-- Opening Marker --
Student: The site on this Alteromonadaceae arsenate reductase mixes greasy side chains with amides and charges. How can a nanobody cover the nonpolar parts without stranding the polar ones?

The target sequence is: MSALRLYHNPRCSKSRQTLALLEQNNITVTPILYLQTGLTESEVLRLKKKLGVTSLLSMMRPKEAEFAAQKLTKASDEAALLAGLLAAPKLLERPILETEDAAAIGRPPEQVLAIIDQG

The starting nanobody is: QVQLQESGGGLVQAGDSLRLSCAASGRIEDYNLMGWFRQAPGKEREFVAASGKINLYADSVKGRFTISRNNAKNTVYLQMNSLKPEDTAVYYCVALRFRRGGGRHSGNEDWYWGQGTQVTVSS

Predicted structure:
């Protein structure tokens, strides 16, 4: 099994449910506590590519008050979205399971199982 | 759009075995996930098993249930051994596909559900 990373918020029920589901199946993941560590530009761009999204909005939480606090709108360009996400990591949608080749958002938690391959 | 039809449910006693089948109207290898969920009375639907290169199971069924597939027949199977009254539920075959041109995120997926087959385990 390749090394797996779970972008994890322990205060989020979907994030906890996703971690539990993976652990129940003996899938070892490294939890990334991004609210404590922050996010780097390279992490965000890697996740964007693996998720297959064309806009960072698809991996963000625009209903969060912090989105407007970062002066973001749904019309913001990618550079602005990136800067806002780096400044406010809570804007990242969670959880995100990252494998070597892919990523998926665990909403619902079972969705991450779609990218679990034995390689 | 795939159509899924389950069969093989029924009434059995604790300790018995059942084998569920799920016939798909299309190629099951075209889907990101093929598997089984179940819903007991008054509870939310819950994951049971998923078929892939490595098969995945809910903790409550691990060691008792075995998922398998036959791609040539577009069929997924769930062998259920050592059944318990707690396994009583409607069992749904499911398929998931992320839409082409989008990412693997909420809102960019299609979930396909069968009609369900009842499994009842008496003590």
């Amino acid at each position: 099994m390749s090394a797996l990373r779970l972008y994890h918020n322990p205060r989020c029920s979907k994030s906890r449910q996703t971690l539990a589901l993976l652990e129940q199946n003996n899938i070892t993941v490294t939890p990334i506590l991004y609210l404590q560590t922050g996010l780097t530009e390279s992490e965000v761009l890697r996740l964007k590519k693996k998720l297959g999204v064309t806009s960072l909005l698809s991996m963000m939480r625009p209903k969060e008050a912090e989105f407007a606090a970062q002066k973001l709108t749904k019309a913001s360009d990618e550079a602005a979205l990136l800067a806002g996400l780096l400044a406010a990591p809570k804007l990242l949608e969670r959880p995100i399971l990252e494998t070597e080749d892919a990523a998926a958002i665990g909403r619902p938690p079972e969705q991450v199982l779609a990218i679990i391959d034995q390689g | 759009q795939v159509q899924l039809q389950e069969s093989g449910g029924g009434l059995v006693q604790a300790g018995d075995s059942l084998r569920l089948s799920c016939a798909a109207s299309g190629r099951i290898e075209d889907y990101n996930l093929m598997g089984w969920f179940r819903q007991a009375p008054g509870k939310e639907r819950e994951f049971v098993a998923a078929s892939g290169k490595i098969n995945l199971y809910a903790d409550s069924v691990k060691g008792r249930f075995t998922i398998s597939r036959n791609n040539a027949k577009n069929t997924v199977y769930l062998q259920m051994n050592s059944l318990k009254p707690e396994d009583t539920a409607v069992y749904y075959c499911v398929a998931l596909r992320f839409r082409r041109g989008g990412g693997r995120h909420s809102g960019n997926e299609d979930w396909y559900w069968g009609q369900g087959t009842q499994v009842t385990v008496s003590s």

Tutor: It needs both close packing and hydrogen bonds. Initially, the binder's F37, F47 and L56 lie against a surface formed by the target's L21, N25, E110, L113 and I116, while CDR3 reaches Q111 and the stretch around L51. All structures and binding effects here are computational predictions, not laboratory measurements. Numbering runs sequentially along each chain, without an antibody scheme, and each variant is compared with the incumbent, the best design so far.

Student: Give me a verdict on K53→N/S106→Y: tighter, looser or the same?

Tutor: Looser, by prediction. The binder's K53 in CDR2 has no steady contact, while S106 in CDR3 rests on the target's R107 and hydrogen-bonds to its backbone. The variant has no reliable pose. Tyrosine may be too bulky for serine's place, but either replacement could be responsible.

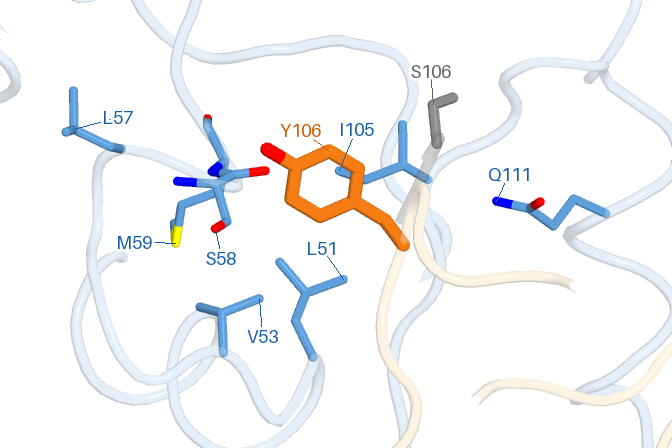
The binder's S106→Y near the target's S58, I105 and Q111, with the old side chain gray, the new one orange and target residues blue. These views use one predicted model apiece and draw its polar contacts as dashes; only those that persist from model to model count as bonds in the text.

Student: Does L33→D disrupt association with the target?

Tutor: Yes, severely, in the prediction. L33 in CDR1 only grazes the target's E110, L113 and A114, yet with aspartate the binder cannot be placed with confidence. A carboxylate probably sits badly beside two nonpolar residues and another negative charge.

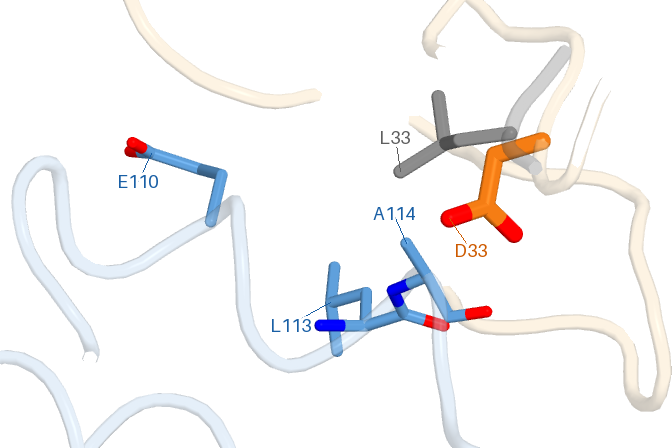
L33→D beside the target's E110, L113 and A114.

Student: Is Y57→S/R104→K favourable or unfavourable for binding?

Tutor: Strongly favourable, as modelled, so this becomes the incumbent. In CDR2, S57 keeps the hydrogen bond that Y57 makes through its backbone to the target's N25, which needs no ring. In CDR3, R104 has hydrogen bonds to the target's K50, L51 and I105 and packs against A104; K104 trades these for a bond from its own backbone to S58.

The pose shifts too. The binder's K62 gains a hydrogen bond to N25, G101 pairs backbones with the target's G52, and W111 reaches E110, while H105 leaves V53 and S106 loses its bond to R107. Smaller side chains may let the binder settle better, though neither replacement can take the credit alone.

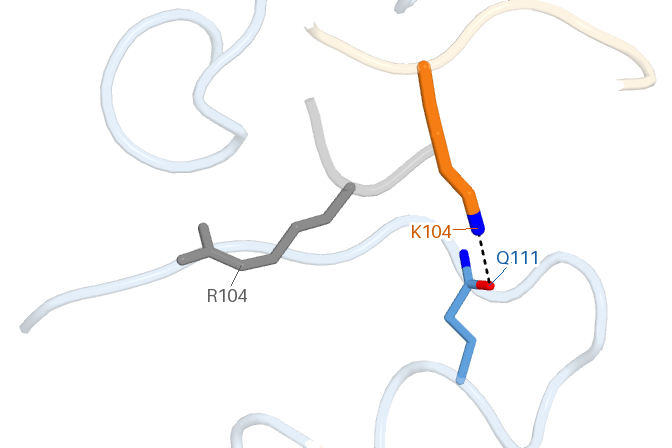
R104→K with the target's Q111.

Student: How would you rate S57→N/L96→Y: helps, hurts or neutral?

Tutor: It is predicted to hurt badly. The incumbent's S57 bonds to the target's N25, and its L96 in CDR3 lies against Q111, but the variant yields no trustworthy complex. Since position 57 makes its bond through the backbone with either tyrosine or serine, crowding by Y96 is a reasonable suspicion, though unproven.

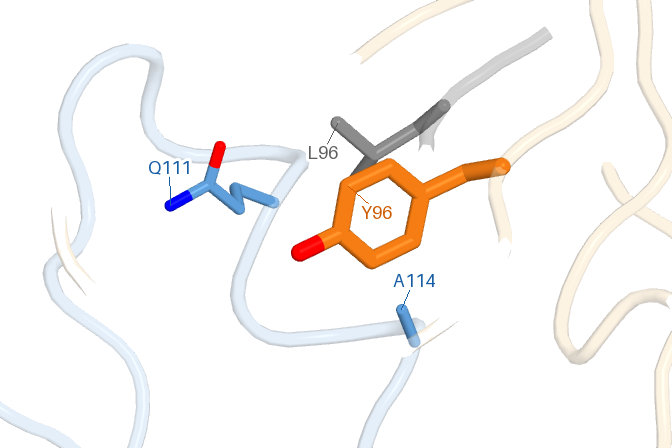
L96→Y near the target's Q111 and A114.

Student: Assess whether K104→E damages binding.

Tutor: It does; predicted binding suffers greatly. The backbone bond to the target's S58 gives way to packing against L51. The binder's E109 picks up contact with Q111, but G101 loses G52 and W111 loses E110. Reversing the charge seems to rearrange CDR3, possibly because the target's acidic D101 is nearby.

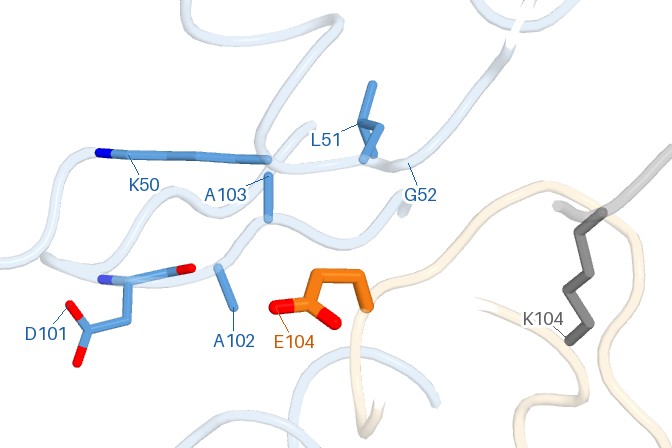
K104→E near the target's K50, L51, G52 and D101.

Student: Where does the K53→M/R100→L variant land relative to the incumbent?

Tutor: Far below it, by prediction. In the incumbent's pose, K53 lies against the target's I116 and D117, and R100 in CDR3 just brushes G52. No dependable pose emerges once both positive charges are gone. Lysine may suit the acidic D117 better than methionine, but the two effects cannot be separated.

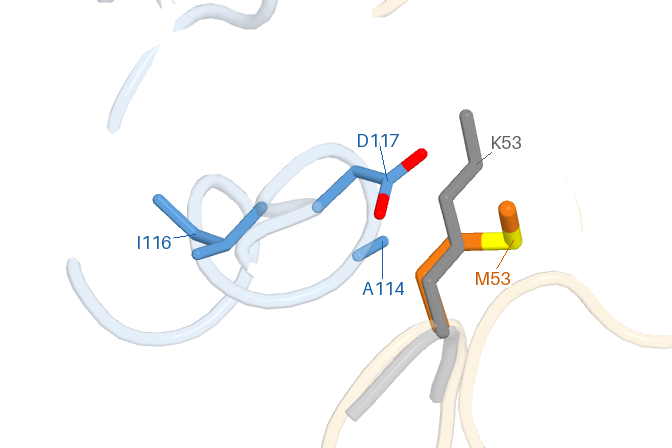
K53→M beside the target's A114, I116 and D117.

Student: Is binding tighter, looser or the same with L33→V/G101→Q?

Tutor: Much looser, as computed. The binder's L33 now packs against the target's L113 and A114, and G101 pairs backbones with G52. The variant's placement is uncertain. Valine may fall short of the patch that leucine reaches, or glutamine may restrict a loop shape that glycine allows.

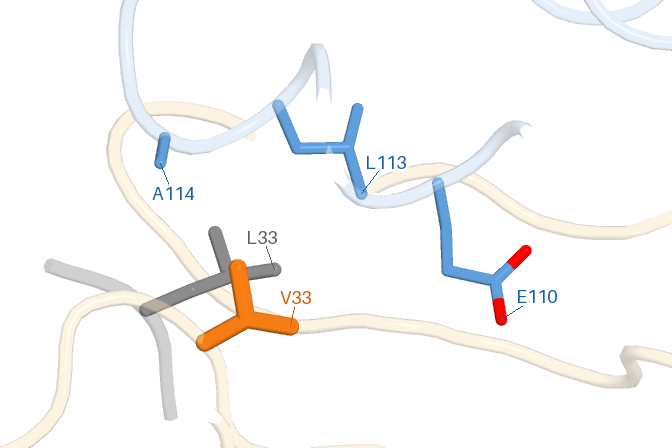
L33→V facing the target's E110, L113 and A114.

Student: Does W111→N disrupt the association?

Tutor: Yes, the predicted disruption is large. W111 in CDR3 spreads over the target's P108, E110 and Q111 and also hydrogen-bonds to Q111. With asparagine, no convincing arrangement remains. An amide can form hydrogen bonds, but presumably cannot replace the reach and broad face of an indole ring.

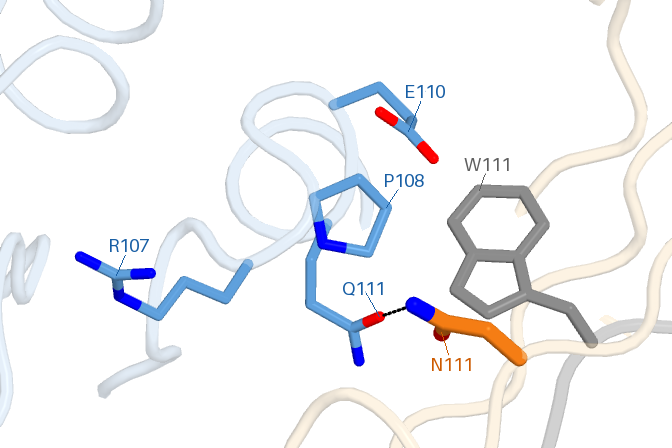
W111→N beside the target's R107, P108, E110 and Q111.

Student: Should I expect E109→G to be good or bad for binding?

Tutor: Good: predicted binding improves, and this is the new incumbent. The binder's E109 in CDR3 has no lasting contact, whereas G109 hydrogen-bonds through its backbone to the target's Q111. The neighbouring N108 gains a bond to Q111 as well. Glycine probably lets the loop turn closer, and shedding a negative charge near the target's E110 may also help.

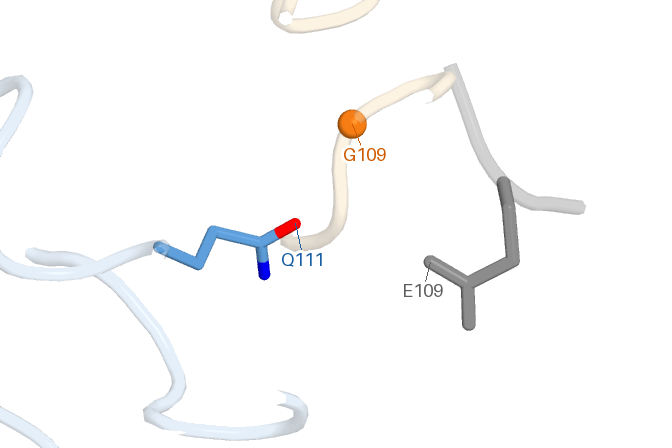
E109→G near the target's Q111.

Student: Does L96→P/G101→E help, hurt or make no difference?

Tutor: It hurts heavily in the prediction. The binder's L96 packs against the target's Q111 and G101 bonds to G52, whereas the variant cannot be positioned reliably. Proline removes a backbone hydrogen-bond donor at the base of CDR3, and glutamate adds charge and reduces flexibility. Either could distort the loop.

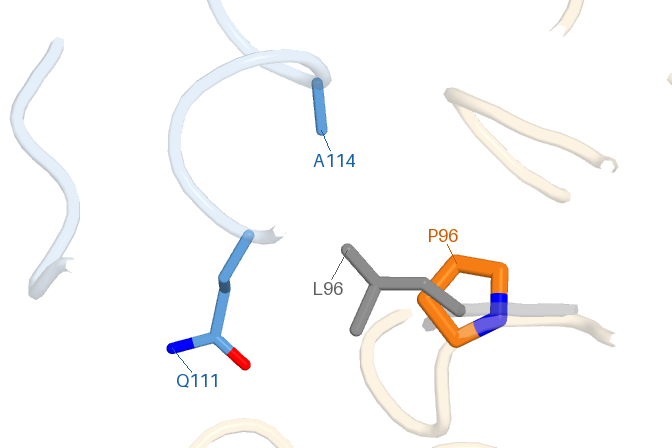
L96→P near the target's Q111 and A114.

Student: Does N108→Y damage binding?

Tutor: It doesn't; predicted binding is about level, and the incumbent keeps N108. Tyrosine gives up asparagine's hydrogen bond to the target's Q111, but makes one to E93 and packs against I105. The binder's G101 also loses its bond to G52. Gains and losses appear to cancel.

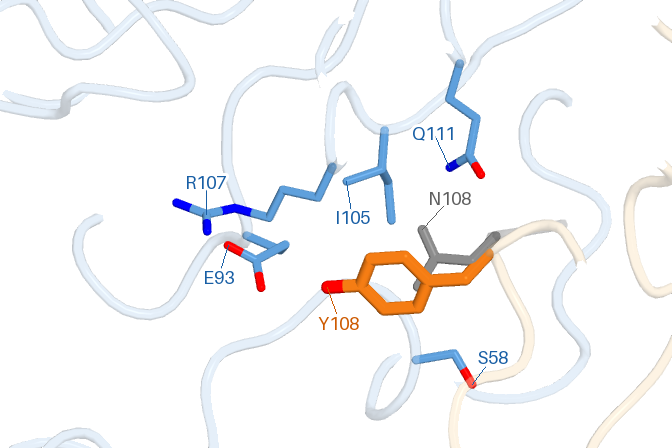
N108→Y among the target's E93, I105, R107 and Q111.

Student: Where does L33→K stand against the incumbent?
-- Closing Marker --
EXERCISE DETAILS:
From the entries above, tally the lines that contain the string "favourable". Report the total and nothing more.

EXERCISE RESULT:
2